Jennifer B. Thomas is an SSA Administrative Law Judge at the Nashville Hearing Office. Over her 10 years on the bench, she has issued 20,530 lifetime decisions with a 51% approval rate. This sits below the national average of 58%, though her latest reporting period shows a 58% approval rate. Aggregate rates describe past decisions, not predictions for your individual hearing. An attorney can help you prepare for the specific requirements of this judge's courtroom.
This page presents publicly available SSA Office of Hearings Operations disposition data, with no editorial rating or evaluation. ALJs are independent decisionmakers; aggregate statistics describe past patterns, not predictions of how any individual case will be decided. Information here is provided for hearing preparation, not as legal advice.
Approval rates
Jennifer B. Thomas has maintained a 51% approval rate over her 10-year tenure. In the most recent reporting period, her approval rate was 58%, which is 9 points lower than the Nashville office average and 7 points lower than the national average. These figures are derived from a docket of 20,530 lifetime decisions. Aggregate rates describe past decisions rather than predicting the outcome of your specific hearing.
Office- and national-level breakdowns of fully favorable vs denial rates aren't currently published by SSA in the per-office disposition data. The judge's own breakdown is the detail we have today.
Approval rate over time
Year-over-year approval rate across Judge Thomas's docket. Annual rates fluctuate with the mix of cases SSA assigns; the longer-run pattern is more informative than any single year.
Decision pattern
Over her 10 years on the bench, Jennifer B. Thomas has seen her approval rates fluctuate, starting at 54% in 2016 and reaching a low of 45% in 2020. Since 2021, her approval rate has shown a more consistent trend, generally remaining in the mid-50% range. The latest period reflects a continuation of this steady pattern, suggesting a stable approach to case evaluation.
Preparing for an SSDI hearing
The guidance below applies to any SSDI hearing, not specifically to Judge Thomas's bench. Judge-specific preparation guidance requires a corpus of public Appeals Council decisions involving each judge, which we haven't built yet.
- Bring a clean treating-physician record. Longitudinal primary-care or specialist notes spanning the disability period, with consistent symptom documentation, are typically the strongest evidence at hearing. A single month's records usually aren't enough.
- Don't rely on consultative exams alone. If your medical evidence is built primarily around a one-time CE finding, expect detailed questioning. Supplement with treating-source statements where possible.
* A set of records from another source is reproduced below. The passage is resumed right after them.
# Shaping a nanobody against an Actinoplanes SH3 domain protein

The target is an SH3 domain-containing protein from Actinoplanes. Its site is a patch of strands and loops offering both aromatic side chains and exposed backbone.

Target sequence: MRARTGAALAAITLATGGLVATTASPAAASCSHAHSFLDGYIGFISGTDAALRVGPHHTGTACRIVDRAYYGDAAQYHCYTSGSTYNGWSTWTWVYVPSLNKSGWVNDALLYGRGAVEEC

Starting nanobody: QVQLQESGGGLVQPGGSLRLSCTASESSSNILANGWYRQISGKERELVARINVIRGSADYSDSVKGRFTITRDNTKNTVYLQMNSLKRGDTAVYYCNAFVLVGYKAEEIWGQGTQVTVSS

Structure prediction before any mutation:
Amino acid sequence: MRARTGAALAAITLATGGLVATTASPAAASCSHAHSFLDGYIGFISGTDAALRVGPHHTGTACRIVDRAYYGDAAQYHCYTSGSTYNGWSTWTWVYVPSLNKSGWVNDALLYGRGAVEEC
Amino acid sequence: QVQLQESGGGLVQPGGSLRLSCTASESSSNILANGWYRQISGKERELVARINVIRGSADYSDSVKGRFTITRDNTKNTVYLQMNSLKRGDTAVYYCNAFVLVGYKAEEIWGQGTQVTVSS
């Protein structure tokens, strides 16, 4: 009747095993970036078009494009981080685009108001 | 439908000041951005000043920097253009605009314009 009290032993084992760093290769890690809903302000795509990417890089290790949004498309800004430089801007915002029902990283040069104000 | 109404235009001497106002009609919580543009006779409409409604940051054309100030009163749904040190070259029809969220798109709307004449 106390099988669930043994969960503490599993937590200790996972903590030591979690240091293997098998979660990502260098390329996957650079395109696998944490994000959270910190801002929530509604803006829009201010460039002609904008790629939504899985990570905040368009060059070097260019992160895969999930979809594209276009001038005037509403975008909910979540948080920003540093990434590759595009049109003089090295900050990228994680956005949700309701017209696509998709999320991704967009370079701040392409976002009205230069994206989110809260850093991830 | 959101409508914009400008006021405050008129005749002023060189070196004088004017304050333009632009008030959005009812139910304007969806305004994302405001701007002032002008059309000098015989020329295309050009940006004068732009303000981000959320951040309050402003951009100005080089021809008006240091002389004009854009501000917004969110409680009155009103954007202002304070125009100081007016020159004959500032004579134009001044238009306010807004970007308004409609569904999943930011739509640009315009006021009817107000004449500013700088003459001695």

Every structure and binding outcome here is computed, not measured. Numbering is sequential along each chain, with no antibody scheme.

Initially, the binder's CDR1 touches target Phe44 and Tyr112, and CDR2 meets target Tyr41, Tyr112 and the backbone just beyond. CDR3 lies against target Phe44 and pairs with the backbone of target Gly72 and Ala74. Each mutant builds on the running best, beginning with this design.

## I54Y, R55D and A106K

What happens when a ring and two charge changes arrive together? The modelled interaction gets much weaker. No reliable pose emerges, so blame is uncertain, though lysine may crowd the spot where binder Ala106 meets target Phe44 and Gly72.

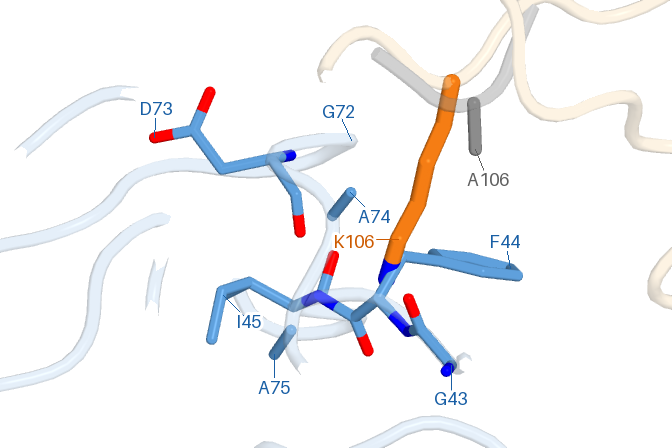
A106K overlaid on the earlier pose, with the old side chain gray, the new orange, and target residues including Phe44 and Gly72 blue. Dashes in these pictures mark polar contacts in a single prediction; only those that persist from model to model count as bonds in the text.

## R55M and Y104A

- Prepare for daily-activity questions. Have honest, specific answers about a typical day. Answers that conflict with the medical record (in either direction) tend to hurt credibility.
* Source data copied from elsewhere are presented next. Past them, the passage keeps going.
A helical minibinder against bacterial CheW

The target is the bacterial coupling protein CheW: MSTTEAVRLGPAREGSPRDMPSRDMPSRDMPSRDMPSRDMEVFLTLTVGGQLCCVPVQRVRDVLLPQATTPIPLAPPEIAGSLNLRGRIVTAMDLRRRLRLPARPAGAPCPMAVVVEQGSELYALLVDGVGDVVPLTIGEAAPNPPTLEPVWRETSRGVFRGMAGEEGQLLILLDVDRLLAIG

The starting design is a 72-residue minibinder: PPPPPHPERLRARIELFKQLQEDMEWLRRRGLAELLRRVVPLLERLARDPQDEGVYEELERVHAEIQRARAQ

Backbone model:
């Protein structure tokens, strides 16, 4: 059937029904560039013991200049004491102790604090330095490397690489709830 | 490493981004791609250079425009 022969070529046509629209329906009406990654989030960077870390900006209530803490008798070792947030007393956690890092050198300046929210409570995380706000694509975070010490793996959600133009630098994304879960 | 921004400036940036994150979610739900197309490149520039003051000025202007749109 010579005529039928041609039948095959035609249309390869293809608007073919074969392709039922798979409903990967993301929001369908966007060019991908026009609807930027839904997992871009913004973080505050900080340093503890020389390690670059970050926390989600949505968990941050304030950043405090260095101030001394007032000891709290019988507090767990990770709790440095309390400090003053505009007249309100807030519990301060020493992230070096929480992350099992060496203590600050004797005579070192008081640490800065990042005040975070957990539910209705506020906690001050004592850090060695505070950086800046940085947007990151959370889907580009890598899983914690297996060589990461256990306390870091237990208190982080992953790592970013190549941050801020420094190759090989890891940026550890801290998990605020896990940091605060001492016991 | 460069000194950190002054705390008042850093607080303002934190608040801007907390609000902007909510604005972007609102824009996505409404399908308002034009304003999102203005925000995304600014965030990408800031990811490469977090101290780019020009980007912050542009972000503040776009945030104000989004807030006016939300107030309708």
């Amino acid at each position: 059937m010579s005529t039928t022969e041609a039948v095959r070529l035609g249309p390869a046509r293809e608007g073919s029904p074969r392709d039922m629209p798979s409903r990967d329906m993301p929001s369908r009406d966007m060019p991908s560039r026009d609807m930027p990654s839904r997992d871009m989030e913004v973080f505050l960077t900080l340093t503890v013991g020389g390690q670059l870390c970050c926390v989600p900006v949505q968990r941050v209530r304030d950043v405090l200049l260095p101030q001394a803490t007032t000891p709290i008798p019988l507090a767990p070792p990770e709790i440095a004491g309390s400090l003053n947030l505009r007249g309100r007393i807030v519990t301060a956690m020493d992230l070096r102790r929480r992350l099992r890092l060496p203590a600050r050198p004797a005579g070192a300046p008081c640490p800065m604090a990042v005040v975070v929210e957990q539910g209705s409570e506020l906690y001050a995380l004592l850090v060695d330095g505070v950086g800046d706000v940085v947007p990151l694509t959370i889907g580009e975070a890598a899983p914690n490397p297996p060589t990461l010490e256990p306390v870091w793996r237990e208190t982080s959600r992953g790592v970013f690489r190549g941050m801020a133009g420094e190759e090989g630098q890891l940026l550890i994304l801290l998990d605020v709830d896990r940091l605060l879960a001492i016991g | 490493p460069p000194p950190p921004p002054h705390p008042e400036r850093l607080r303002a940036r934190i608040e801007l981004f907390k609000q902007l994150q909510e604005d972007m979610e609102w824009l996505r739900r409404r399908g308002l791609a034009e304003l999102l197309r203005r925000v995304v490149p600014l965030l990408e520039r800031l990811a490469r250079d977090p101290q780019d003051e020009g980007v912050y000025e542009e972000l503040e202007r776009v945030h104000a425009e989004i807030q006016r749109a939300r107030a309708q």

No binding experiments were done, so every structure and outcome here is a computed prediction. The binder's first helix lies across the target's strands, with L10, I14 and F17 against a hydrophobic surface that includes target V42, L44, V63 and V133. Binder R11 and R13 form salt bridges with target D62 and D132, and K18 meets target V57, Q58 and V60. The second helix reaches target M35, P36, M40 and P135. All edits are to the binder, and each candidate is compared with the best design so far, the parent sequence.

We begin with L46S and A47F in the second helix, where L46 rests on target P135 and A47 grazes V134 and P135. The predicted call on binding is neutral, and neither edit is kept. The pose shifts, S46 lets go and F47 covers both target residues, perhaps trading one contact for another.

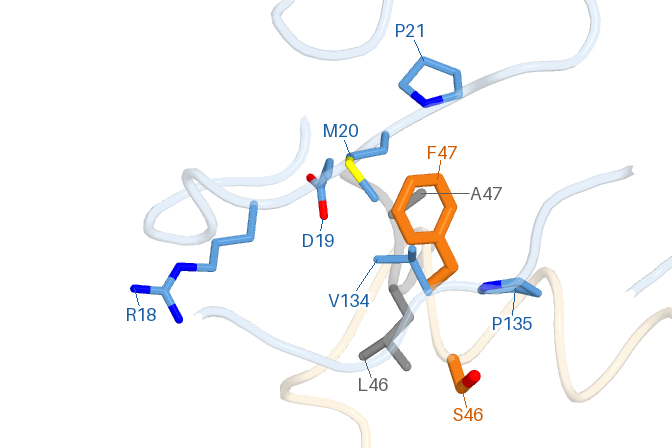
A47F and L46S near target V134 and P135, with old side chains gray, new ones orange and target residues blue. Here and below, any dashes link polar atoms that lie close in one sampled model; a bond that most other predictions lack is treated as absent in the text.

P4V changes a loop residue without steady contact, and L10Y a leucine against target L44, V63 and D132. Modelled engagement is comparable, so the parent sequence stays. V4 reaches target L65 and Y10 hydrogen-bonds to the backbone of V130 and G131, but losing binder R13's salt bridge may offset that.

- Expect transferable-skills probing. A vocational expert will usually testify about jobs available to someone with your limitations. Your representative should be prepared to cross-examine.
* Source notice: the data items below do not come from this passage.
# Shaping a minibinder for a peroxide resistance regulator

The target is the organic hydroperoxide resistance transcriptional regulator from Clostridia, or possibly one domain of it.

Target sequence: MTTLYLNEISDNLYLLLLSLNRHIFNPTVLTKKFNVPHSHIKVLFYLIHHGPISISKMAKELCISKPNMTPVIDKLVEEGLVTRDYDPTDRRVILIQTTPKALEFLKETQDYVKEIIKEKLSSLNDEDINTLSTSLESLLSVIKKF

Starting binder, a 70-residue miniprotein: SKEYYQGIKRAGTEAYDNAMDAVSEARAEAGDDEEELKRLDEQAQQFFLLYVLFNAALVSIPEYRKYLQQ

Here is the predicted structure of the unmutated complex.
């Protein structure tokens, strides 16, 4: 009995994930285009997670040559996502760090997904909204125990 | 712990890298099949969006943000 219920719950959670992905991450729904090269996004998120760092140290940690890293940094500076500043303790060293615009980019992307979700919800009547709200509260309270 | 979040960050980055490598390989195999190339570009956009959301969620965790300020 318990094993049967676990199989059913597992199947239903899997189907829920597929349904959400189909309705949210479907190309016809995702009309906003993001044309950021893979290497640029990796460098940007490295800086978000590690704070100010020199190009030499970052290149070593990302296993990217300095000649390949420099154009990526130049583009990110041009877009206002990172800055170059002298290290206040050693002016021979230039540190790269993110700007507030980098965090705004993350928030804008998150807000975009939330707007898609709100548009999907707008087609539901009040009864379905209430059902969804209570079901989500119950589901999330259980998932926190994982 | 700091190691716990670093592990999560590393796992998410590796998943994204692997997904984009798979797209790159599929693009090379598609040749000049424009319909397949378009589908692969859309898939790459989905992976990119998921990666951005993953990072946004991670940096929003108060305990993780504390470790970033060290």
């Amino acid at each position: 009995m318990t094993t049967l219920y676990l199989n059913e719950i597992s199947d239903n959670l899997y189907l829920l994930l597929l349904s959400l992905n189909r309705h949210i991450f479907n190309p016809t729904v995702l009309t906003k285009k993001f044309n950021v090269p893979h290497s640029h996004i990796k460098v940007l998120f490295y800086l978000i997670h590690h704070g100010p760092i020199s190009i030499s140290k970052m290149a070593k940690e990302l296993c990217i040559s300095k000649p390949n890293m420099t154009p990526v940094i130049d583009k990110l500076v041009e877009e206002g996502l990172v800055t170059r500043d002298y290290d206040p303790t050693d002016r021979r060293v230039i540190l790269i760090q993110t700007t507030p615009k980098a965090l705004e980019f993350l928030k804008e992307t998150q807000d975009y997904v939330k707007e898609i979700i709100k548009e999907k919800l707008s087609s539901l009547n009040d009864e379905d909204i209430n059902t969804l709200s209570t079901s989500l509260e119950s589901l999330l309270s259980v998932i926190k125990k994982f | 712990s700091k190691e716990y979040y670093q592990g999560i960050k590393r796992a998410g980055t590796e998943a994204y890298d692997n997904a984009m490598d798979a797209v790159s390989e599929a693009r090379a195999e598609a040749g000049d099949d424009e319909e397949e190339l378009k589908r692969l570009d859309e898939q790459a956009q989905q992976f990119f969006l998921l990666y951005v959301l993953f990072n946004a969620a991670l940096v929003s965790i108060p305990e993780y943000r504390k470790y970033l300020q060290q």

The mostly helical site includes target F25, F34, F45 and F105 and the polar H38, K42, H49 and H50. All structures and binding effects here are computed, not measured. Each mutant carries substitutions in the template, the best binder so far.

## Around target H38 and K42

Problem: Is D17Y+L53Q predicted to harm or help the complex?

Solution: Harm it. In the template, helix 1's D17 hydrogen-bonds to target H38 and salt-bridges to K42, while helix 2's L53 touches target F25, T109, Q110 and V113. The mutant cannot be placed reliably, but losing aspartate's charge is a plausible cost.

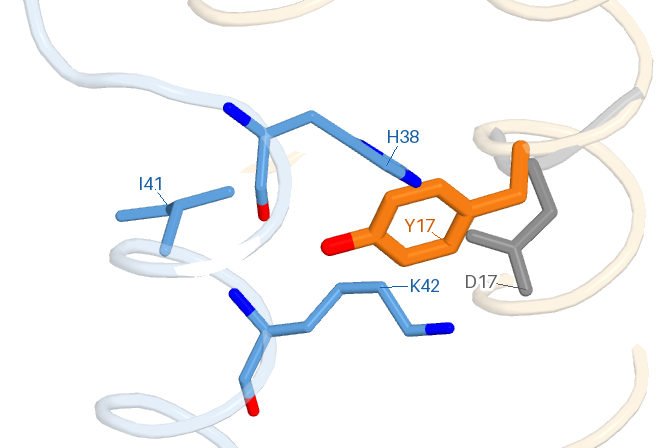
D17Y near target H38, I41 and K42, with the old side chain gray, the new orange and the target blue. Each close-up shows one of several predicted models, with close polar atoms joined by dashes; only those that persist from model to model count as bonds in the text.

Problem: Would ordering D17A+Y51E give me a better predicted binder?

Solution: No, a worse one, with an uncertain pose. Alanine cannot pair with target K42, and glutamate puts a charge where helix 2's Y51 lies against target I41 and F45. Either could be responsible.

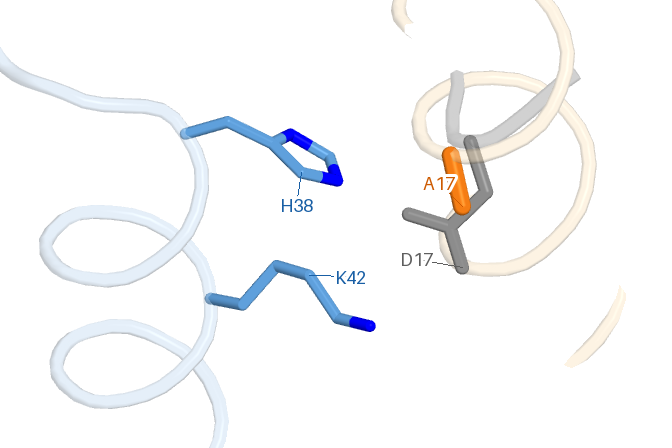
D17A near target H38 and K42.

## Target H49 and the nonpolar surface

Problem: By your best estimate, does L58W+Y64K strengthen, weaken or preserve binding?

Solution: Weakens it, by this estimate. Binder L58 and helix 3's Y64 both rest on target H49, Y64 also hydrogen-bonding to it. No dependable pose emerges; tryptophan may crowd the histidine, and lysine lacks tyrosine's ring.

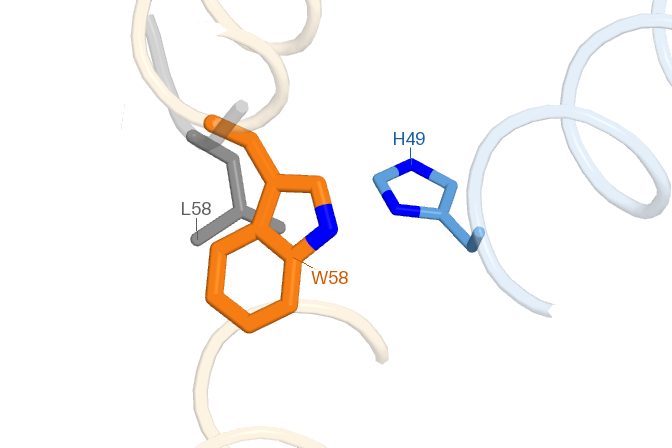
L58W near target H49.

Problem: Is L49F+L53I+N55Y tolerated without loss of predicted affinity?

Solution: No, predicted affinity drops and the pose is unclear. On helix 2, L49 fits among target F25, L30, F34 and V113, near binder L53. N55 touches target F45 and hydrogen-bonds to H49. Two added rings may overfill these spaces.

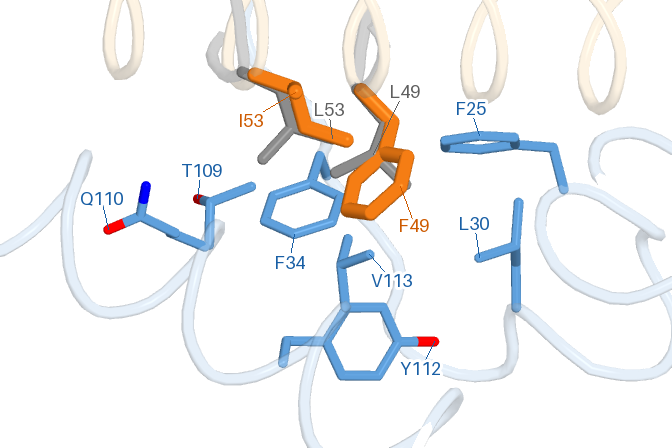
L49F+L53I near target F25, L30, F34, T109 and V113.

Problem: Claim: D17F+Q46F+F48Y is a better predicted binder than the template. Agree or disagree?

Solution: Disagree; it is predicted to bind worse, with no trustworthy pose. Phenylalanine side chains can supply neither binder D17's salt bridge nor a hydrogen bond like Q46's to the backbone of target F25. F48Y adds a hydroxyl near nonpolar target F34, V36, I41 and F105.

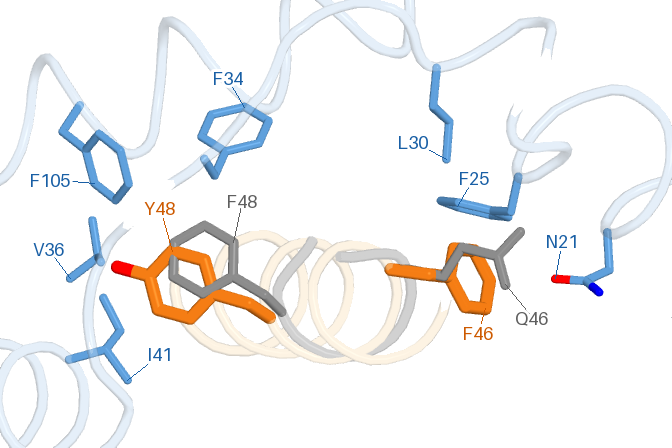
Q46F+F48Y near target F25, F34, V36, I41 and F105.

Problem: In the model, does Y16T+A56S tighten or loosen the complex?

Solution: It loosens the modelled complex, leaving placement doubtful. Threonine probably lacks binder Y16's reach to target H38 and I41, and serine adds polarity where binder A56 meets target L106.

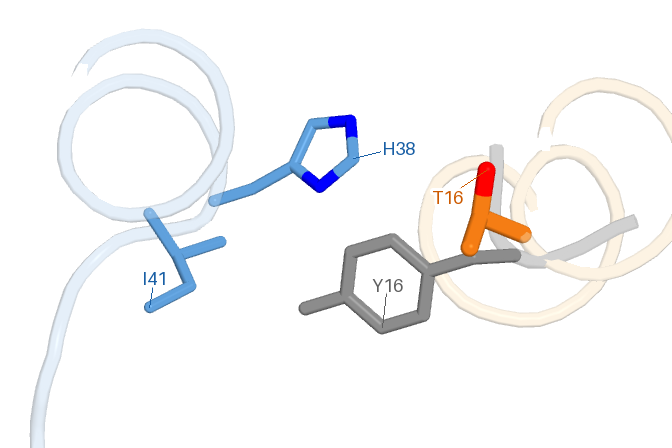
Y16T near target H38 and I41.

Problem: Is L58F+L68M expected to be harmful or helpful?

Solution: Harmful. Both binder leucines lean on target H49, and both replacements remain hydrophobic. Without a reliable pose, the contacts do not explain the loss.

Hearing with Judge Thomas? Free, confidential — see if you qualify for SSDI.
Free Benefits ReviewAbout the Nashville hearing office
The Nashville Hearing Office serves you and other claimants across Tennessee and surrounding regions, managing a high volume of disability cases with a team of 6 administrative law judges. The office currently maintains an approval rate of 60%, reflecting the local environment for SSDI claims. You can expect a formal hearing process where the quality of your evidence is the primary factor in your outcome.
Other judges at this hearing office
The Social Security Administration uses a workload-balancing algorithm to assign cases, meaning your assignment to a specific judge is essentially random. At the Nashville Hearing Office, approval rates across the bench vary significantly, ranging from 48% to 73% among the office's 6 ALJs. While these differences exist, the fundamental requirements for proving your disability remain the same regardless of which judge you are assigned.